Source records
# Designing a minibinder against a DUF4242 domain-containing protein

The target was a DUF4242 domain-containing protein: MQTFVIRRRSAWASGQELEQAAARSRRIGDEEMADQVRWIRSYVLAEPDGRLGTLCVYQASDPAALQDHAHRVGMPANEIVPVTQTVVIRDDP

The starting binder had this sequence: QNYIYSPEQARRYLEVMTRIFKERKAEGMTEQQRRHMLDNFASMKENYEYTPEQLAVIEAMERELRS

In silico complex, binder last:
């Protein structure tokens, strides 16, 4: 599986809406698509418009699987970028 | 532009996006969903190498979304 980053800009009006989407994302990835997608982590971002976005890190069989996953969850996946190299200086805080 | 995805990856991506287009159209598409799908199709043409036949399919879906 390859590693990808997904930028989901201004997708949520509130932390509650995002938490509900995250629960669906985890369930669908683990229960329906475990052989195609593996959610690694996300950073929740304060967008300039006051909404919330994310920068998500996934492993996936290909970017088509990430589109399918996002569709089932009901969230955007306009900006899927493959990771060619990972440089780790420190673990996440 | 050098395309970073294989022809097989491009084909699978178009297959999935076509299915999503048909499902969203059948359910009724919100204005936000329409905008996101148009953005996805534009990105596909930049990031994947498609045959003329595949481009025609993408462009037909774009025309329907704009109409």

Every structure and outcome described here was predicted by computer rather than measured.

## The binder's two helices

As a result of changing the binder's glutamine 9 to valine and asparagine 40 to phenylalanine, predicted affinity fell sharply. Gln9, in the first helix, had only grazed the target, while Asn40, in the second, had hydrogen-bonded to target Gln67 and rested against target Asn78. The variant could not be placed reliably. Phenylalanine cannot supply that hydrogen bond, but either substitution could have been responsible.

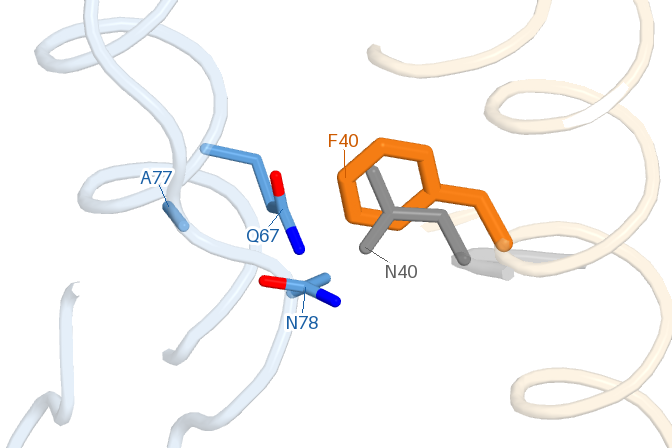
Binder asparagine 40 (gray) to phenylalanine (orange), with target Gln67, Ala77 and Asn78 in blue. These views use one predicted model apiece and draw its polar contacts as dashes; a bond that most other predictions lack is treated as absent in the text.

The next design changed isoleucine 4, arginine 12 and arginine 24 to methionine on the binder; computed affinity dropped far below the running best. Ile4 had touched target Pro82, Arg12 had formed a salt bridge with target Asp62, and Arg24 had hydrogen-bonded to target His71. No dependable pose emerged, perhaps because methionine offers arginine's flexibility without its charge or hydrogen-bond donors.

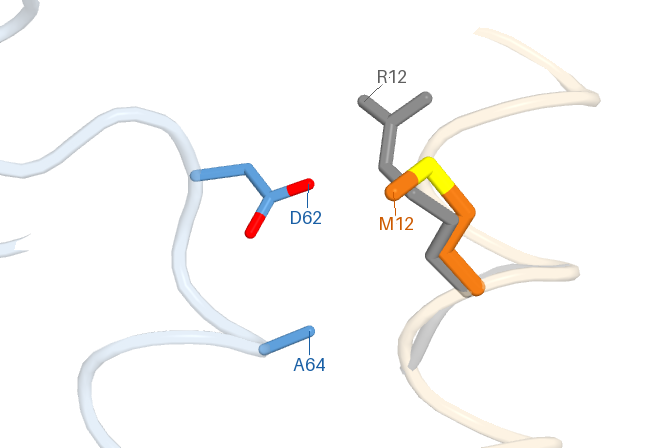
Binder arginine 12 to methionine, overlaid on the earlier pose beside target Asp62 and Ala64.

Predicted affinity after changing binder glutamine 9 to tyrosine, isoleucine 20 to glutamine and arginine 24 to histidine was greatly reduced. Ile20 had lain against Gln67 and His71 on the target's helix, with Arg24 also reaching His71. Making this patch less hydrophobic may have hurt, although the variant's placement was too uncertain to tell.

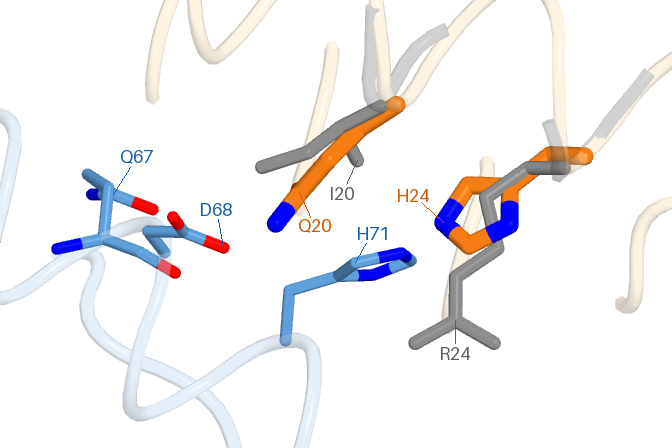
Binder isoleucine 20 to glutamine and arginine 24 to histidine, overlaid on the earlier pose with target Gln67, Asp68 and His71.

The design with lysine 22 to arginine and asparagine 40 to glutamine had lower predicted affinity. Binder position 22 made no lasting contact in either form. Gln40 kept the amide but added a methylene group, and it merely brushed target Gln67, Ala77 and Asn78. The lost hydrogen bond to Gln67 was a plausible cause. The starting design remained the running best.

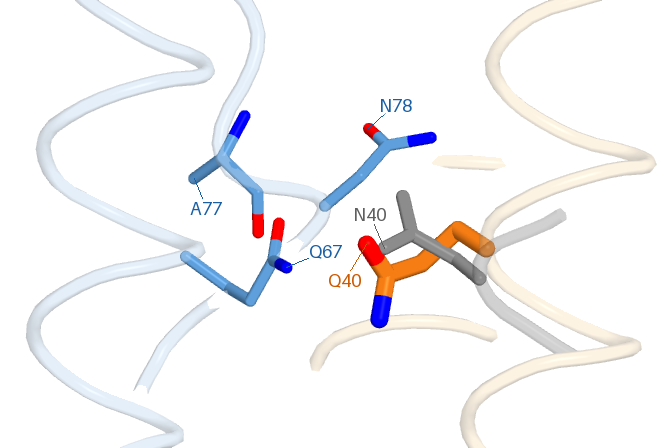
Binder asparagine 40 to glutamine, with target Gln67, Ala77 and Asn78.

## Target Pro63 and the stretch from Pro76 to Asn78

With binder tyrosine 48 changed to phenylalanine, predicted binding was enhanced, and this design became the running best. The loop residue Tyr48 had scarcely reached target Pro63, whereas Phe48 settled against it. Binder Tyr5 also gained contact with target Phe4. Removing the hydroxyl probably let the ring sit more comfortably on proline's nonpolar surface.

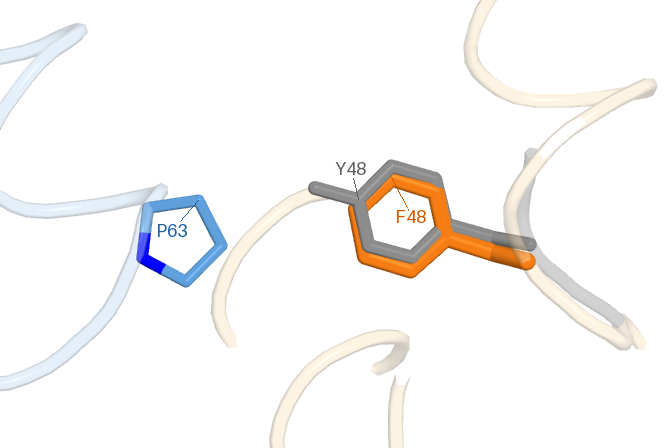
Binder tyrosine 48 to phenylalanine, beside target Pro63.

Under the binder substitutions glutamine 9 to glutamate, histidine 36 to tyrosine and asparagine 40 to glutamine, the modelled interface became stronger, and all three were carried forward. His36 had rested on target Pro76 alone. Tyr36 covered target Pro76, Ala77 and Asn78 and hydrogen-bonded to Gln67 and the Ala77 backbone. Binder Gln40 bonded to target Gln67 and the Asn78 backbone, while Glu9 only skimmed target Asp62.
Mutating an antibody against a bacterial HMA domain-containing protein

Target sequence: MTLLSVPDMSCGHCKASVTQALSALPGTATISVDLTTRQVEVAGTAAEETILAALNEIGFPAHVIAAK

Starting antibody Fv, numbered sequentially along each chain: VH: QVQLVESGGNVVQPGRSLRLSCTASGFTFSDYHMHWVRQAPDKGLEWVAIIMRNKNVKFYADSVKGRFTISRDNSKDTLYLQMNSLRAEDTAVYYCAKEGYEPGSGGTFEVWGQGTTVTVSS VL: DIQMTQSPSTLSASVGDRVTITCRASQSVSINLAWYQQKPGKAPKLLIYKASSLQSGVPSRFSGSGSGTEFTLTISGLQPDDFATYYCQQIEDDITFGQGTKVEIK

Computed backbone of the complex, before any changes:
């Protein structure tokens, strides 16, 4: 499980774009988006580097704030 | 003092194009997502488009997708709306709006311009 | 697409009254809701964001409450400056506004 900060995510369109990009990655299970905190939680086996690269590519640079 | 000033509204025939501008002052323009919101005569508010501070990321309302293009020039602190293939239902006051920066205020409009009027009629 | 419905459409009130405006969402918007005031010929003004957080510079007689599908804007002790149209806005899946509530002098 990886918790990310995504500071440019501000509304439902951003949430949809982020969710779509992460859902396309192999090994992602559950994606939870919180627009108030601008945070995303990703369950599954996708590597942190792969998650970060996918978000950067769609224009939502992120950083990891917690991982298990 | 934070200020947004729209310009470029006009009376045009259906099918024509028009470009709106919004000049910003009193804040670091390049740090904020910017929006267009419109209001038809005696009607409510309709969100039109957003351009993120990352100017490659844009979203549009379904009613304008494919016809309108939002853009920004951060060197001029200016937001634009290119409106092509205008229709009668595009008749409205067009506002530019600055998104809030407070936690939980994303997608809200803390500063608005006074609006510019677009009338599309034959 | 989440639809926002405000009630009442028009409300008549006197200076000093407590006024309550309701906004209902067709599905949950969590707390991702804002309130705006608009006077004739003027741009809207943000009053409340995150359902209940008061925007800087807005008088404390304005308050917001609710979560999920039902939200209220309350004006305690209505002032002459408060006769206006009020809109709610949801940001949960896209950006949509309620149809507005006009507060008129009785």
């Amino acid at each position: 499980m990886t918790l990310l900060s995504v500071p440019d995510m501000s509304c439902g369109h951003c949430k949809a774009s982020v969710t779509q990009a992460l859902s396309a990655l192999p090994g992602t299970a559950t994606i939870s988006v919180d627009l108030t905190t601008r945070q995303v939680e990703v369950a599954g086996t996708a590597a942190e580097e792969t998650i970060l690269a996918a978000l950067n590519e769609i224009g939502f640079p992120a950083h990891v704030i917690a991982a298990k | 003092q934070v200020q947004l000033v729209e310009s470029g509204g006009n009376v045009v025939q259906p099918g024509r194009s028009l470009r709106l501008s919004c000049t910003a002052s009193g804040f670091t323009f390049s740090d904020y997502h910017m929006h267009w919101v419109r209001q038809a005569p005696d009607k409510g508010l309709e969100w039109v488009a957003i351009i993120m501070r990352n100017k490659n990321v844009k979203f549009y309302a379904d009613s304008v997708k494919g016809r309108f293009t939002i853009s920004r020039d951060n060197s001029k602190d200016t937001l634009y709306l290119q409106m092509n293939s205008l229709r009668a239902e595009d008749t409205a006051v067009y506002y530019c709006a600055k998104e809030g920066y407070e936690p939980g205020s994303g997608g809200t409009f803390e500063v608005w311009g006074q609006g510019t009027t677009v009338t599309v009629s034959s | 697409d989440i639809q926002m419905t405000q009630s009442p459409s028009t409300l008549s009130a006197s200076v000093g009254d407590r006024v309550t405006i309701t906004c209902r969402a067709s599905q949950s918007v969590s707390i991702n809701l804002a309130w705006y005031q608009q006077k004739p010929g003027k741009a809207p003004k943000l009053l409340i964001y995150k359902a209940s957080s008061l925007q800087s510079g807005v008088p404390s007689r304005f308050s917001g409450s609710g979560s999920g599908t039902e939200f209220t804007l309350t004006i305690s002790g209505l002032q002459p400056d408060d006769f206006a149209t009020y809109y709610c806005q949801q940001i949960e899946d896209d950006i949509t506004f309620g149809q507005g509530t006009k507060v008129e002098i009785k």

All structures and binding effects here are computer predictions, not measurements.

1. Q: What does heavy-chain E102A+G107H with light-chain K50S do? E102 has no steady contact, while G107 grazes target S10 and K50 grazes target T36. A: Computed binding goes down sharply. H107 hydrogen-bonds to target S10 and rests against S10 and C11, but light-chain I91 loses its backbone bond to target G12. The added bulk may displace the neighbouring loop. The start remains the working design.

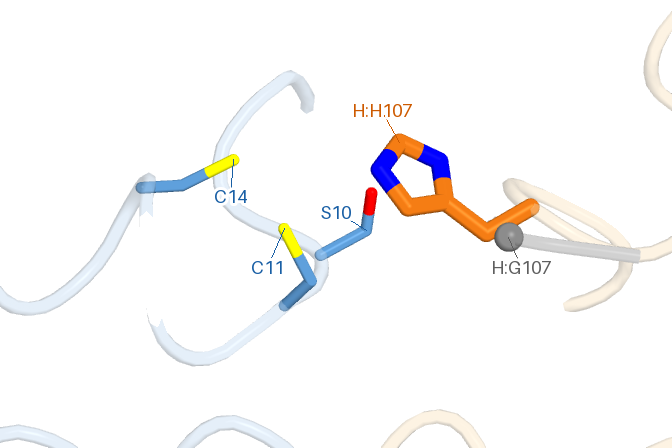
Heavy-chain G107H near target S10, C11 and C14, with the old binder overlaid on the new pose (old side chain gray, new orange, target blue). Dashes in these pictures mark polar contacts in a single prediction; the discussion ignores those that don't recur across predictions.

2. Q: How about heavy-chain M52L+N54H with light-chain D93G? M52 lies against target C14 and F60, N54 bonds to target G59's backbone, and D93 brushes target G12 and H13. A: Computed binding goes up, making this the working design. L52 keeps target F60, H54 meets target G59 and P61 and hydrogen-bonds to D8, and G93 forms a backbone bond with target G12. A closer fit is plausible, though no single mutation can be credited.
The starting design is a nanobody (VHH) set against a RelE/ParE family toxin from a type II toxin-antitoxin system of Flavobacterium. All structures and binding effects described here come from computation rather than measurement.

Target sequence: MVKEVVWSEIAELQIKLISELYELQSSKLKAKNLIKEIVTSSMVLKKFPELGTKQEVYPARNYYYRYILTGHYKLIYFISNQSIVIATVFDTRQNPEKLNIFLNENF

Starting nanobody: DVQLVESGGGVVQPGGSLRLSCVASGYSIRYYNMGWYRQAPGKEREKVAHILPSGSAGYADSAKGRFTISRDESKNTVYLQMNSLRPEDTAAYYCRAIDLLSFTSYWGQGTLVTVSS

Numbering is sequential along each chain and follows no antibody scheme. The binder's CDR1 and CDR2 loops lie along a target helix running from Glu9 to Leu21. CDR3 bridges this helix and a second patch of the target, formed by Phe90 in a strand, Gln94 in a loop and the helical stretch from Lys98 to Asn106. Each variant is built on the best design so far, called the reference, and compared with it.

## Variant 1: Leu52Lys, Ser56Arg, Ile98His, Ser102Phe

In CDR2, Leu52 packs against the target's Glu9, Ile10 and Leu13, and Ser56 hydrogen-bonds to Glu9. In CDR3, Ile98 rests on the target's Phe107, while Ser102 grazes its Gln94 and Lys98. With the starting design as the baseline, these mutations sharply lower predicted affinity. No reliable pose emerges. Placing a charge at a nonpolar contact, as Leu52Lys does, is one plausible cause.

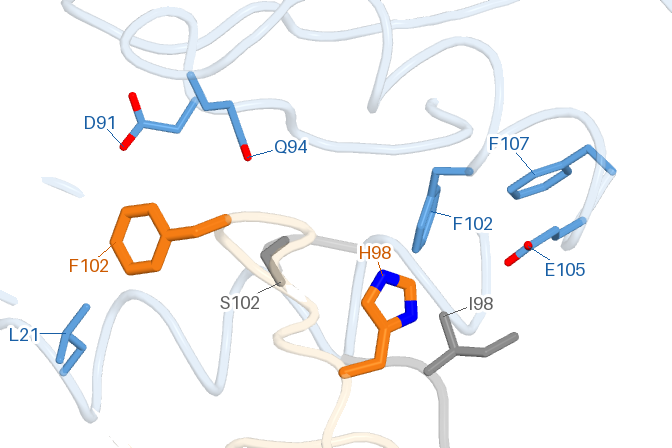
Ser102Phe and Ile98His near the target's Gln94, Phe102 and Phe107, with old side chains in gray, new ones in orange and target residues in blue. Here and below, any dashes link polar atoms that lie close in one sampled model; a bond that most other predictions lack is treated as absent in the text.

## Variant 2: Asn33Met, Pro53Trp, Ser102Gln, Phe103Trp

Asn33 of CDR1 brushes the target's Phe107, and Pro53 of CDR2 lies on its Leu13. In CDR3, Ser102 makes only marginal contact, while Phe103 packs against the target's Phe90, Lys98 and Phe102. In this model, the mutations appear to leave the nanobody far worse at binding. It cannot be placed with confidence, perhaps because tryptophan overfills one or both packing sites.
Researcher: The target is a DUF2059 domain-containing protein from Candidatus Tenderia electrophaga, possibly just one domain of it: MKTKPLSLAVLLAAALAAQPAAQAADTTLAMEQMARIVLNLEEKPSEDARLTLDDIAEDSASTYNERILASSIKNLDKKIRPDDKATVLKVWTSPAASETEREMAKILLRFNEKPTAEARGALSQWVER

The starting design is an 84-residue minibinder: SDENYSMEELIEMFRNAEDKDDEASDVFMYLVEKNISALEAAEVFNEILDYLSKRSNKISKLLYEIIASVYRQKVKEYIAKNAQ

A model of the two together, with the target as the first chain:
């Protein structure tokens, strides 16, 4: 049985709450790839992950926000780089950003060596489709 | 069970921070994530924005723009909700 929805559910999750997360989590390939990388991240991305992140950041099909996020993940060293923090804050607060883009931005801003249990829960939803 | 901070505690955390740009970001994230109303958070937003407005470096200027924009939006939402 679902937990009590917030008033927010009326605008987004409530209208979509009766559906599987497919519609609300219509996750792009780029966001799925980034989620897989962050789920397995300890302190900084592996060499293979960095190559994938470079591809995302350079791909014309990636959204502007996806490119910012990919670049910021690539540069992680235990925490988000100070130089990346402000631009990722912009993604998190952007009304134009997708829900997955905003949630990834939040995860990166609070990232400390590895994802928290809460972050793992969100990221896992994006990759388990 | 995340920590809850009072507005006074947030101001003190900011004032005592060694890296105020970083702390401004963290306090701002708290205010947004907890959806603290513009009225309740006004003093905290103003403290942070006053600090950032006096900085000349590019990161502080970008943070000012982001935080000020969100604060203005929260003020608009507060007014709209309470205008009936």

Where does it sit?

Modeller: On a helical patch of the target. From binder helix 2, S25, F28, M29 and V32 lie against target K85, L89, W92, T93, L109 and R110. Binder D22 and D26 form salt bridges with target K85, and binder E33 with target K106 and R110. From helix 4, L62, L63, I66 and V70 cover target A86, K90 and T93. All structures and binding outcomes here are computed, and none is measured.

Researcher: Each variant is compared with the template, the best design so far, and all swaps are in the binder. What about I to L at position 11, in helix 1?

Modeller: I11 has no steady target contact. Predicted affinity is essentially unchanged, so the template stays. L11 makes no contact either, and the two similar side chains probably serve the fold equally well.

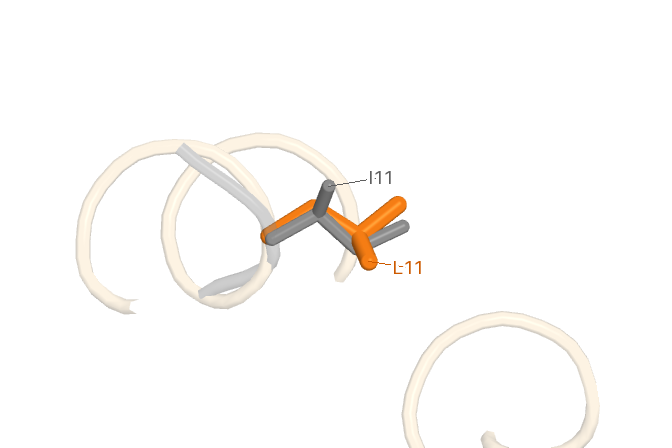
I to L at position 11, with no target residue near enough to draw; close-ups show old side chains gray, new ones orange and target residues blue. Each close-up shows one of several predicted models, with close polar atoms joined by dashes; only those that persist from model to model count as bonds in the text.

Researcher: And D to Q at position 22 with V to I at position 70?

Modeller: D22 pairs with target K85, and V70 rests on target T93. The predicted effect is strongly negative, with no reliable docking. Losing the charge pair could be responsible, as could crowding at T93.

TASK INSTRUCTIONS
Go through the entries and report every line with the string "effects".

ANSWER TO THIS PROBLEM
All structures and binding effects here are computer predictions, not measurements.
The starting design is a nanobody (VHH) set against a RelE/ParE family toxin from a type II toxin-antitoxin system of Flavobacterium. All structures and binding effects described here come from computation rather than measurement.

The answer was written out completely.